Assignment - Before you write out the listing, remove the pictures; everything else stays exactly as it is.

Data shown -
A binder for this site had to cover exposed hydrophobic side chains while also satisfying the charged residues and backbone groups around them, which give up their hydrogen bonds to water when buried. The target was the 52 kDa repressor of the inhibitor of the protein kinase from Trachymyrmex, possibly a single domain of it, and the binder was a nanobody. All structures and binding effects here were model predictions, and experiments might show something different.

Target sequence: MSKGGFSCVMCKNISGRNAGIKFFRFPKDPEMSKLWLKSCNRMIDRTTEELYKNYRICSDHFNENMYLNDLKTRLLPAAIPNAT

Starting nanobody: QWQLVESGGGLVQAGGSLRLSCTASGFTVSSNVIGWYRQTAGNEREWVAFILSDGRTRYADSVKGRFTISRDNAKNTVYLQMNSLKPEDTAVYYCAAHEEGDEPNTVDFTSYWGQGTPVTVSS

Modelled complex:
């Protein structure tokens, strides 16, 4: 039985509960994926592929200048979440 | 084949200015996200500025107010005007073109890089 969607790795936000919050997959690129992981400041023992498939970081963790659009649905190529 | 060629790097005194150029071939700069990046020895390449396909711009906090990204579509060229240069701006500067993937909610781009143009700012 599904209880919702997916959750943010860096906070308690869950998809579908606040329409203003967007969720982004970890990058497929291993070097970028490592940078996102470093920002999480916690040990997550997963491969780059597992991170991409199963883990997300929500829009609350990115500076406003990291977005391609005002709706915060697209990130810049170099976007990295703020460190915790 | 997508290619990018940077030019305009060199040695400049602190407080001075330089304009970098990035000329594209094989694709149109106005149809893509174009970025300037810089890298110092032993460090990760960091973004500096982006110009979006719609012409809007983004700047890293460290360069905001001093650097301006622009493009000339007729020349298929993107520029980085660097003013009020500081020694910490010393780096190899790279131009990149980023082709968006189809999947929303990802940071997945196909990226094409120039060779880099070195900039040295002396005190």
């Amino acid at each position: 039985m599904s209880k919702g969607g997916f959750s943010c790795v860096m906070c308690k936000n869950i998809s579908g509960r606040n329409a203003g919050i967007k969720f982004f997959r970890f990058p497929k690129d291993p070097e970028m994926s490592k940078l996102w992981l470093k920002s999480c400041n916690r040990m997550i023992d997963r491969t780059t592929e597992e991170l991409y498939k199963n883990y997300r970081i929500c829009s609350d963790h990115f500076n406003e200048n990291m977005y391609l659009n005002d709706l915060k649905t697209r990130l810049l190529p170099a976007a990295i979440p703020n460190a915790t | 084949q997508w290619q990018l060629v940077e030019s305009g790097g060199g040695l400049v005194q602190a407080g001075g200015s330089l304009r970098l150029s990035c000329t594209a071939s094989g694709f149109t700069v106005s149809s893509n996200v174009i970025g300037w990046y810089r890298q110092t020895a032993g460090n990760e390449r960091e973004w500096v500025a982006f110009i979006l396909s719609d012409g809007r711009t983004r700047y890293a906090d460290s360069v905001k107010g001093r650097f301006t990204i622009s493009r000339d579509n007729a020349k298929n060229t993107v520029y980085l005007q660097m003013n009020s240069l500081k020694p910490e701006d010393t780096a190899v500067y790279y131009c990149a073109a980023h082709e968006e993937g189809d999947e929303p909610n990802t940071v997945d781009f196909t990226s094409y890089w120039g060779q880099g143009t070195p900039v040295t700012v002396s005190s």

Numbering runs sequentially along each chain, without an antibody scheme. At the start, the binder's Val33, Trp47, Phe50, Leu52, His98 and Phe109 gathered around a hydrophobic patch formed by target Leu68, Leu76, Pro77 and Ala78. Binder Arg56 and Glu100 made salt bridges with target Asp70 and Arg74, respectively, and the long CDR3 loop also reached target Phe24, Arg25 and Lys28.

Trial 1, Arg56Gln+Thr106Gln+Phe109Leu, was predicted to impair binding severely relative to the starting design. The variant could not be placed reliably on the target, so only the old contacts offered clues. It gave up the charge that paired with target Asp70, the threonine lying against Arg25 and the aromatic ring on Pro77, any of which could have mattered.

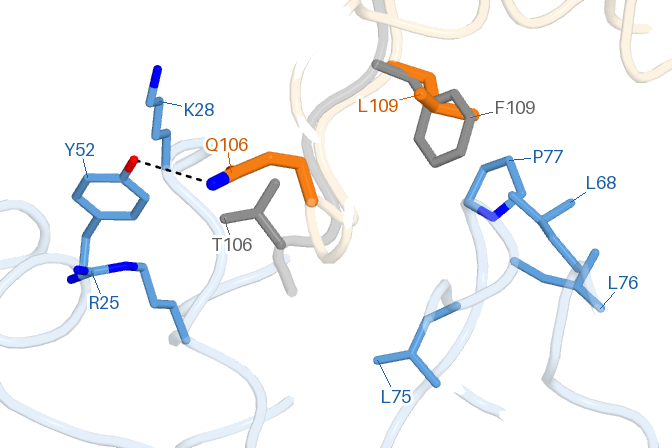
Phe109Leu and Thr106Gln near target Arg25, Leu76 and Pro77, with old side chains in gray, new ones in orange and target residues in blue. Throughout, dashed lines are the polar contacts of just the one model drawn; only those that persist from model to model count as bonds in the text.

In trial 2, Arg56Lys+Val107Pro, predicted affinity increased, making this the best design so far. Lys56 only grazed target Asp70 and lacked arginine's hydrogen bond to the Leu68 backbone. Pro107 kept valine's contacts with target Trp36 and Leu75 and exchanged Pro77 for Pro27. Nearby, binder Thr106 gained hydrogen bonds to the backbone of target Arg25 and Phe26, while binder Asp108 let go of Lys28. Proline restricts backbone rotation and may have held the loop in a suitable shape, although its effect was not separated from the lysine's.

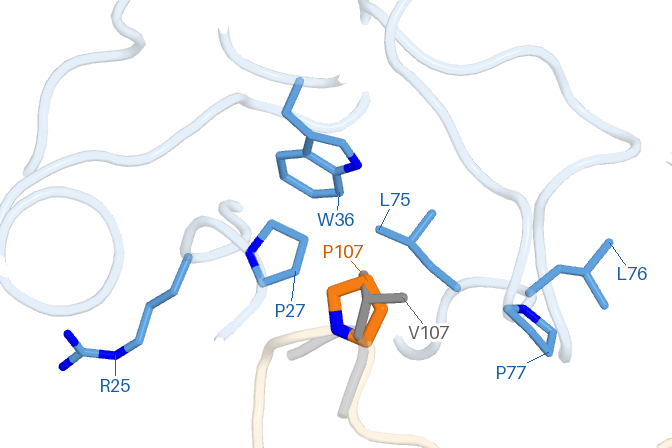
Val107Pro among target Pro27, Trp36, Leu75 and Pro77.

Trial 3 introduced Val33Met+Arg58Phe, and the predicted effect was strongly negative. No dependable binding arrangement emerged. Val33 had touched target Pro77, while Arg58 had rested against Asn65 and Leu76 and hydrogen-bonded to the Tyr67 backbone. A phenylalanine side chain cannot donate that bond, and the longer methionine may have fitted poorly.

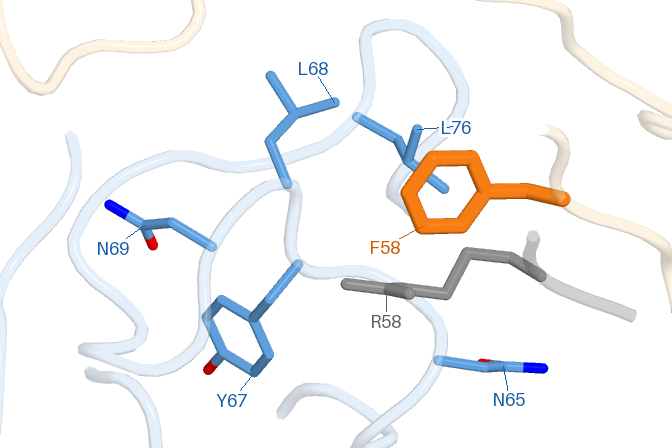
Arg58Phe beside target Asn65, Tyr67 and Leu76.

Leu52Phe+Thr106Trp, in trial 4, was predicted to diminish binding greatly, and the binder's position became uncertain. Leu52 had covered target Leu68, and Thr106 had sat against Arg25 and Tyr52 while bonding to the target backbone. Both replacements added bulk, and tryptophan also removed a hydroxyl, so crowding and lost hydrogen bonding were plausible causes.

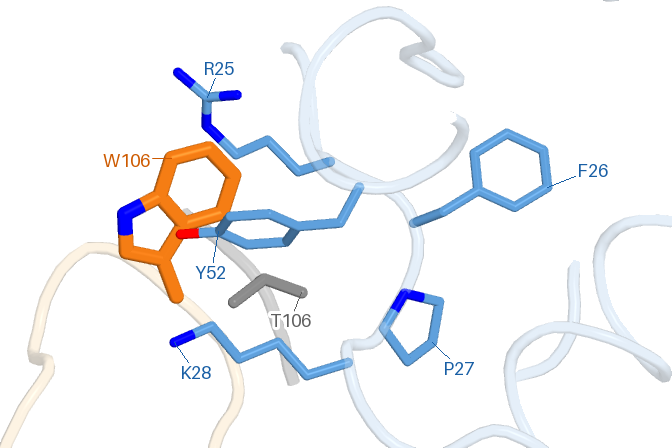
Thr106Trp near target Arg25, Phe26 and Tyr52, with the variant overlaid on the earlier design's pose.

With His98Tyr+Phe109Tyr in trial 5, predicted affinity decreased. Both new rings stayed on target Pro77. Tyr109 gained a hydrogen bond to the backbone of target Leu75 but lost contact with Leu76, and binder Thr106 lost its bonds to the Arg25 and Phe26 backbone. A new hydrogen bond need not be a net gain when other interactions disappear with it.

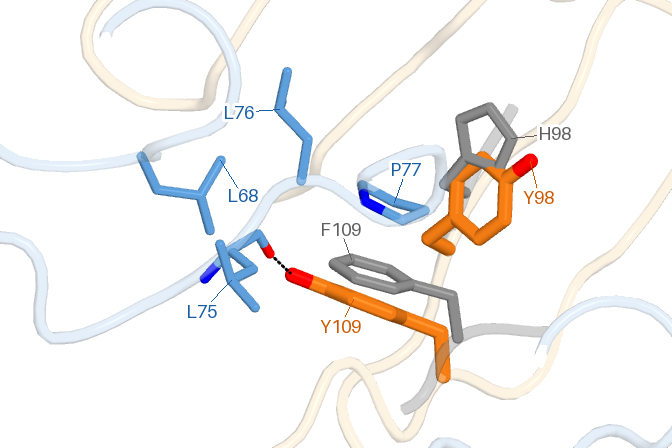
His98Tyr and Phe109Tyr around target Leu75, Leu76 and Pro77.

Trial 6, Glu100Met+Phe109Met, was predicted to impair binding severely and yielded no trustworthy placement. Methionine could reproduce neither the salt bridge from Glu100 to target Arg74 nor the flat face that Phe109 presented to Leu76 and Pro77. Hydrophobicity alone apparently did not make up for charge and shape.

Answer to the problem -
A binder for this site had to cover exposed hydrophobic side chains while also satisfying the charged residues and backbone groups around them, which give up their hydrogen bonds to water when buried. The target was the 52 kDa repressor of the inhibitor of the protein kinase from Trachymyrmex, possibly a single domain of it, and the binder was a nanobody. All structures and binding effects here were model predictions, and experiments might show something different.

Target sequence: MSKGGFSCVMCKNISGRNAGIKFFRFPKDPEMSKLWLKSCNRMIDRTTEELYKNYRICSDHFNENMYLNDLKTRLLPAAIPNAT

Starting nanobody: QWQLVESGGGLVQAGGSLRLSCTASGFTVSSNVIGWYRQTAGNEREWVAFILSDGRTRYADSVKGRFTISRDNAKNTVYLQMNSLKPEDTAVYYCAAHEEGDEPNTVDFTSYWGQGTPVTVSS

Modelled complex:
């Protein structure tokens, strides 16, 4: 039985509960994926592929200048979440 | 084949200015996200500025107010005007073109890089 969607790795936000919050997959690129992981400041023992498939970081963790659009649905190529 | 060629790097005194150029071939700069990046020895390449396909711009906090990204579509060229240069701006500067993937909610781009143009700012 599904209880919702997916959750943010860096906070308690869950998809579908606040329409203003967007969720982004970890990058497929291993070097970028490592940078996102470093920002999480916690040990997550997963491969780059597992991170991409199963883990997300929500829009609350990115500076406003990291977005391609005002709706915060697209990130810049170099976007990295703020460190915790 | 997508290619990018940077030019305009060199040695400049602190407080001075330089304009970098990035000329594209094989694709149109106005149809893509174009970025300037810089890298110092032993460090990760960091973004500096982006110009979006719609012409809007983004700047890293460290360069905001001093650097301006622009493009000339007729020349298929993107520029980085660097003013009020500081020694910490010393780096190899790279131009990149980023082709968006189809999947929303990802940071997945196909990226094409120039060779880099070195900039040295002396005190």
């Amino acid at each position: 039985m599904s209880k919702g969607g997916f959750s943010c790795v860096m906070c308690k936000n869950i998809s579908g509960r606040n329409a203003g919050i967007k969720f982004f997959r970890f990058p497929k690129d291993p070097e970028m994926s490592k940078l996102w992981l470093k920002s999480c400041n916690r040990m997550i023992d997963r491969t780059t592929e597992e991170l991409y498939k199963n883990y997300r970081i929500c829009s609350d963790h990115f500076n406003e200048n990291m977005y391609l659009n005002d709706l915060k649905t697209r990130l810049l190529p170099a976007a990295i979440p703020n460190a915790t | 084949q997508w290619q990018l060629v940077e030019s305009g790097g060199g040695l400049v005194q602190a407080g001075g200015s330089l304009r970098l150029s990035c000329t594209a071939s094989g694709f149109t700069v106005s149809s893509n996200v174009i970025g300037w990046y810089r890298q110092t020895a032993g460090n990760e390449r960091e973004w500096v500025a982006f110009i979006l396909s719609d012409g809007r711009t983004r700047y890293a906090d460290s360069v905001k107010g001093r650097f301006t990204i622009s493009r000339d579509n007729a020349k298929n060229t993107v520029y980085l005007q660097m003013n009020s240069l500081k020694p910490e701006d010393t780096a190899v500067y790279y131009c990149a073109a980023h082709e968006e993937g189809d999947e929303p909610n990802t940071v997945d781009f196909t990226s094409y890089w120039g060779q880099g143009t070195p900039v040295t700012v002396s005190s």

Numbering runs sequentially along each chain, without an antibody scheme. At the start, the binder's Val33, Trp47, Phe50, Leu52, His98 and Phe109 gathered around a hydrophobic patch formed by target Leu68, Leu76, Pro77 and Ala78. Binder Arg56 and Glu100 made salt bridges with target Asp70 and Arg74, respectively, and the long CDR3 loop also reached target Phe24, Arg25 and Lys28.

Trial 1, Arg56Gln+Thr106Gln+Phe109Leu, was predicted to impair binding severely relative to the starting design. The variant could not be placed reliably on the target, so only the old contacts offered clues. It gave up the charge that paired with target Asp70, the threonine lying against Arg25 and the aromatic ring on Pro77, any of which could have mattered.

Phe109Leu and Thr106Gln near target Arg25, Leu76 and Pro77, with old side chains in gray, new ones in orange and target residues in blue. Throughout, dashed lines are the polar contacts of just the one model drawn; only those that persist from model to model count as bonds in the text.

In trial 2, Arg56Lys+Val107Pro, predicted affinity increased, making this the best design so far. Lys56 only grazed target Asp70 and lacked arginine's hydrogen bond to the Leu68 backbone. Pro107 kept valine's contacts with target Trp36 and Leu75 and exchanged Pro77 for Pro27. Nearby, binder Thr106 gained hydrogen bonds to the backbone of target Arg25 and Phe26, while binder Asp108 let go of Lys28. Proline restricts backbone rotation and may have held the loop in a suitable shape, although its effect was not separated from the lysine's.

Val107Pro among target Pro27, Trp36, Leu75 and Pro77.

Trial 3 introduced Val33Met+Arg58Phe, and the predicted effect was strongly negative. No dependable binding arrangement emerged. Val33 had touched target Pro77, while Arg58 had rested against Asn65 and Leu76 and hydrogen-bonded to the Tyr67 backbone. A phenylalanine side chain cannot donate that bond, and the longer methionine may have fitted poorly.

Arg58Phe beside target Asn65, Tyr67 and Leu76.

Leu52Phe+Thr106Trp, in trial 4, was predicted to diminish binding greatly, and the binder's position became uncertain. Leu52 had covered target Leu68, and Thr106 had sat against Arg25 and Tyr52 while bonding to the target backbone. Both replacements added bulk, and tryptophan also removed a hydroxyl, so crowding and lost hydrogen bonding were plausible causes.

Thr106Trp near target Arg25, Phe26 and Tyr52, with the variant overlaid on the earlier design's pose.

With His98Tyr+Phe109Tyr in trial 5, predicted affinity decreased. Both new rings stayed on target Pro77. Tyr109 gained a hydrogen bond to the backbone of target Leu75 but lost contact with Leu76, and binder Thr106 lost its bonds to the Arg25 and Phe26 backbone. A new hydrogen bond need not be a net gain when other interactions disappear with it.

His98Tyr and Phe109Tyr around target Leu75, Leu76 and Pro77.

Trial 6, Glu100Met+Phe109Met, was predicted to impair binding severely and yielded no trustworthy placement. Methionine could reproduce neither the salt bridge from Glu100 to target Arg74 nor the flat face that Phe109 presented to Leu76 and Pro77. Hydrophobicity alone apparently did not make up for charge and shape.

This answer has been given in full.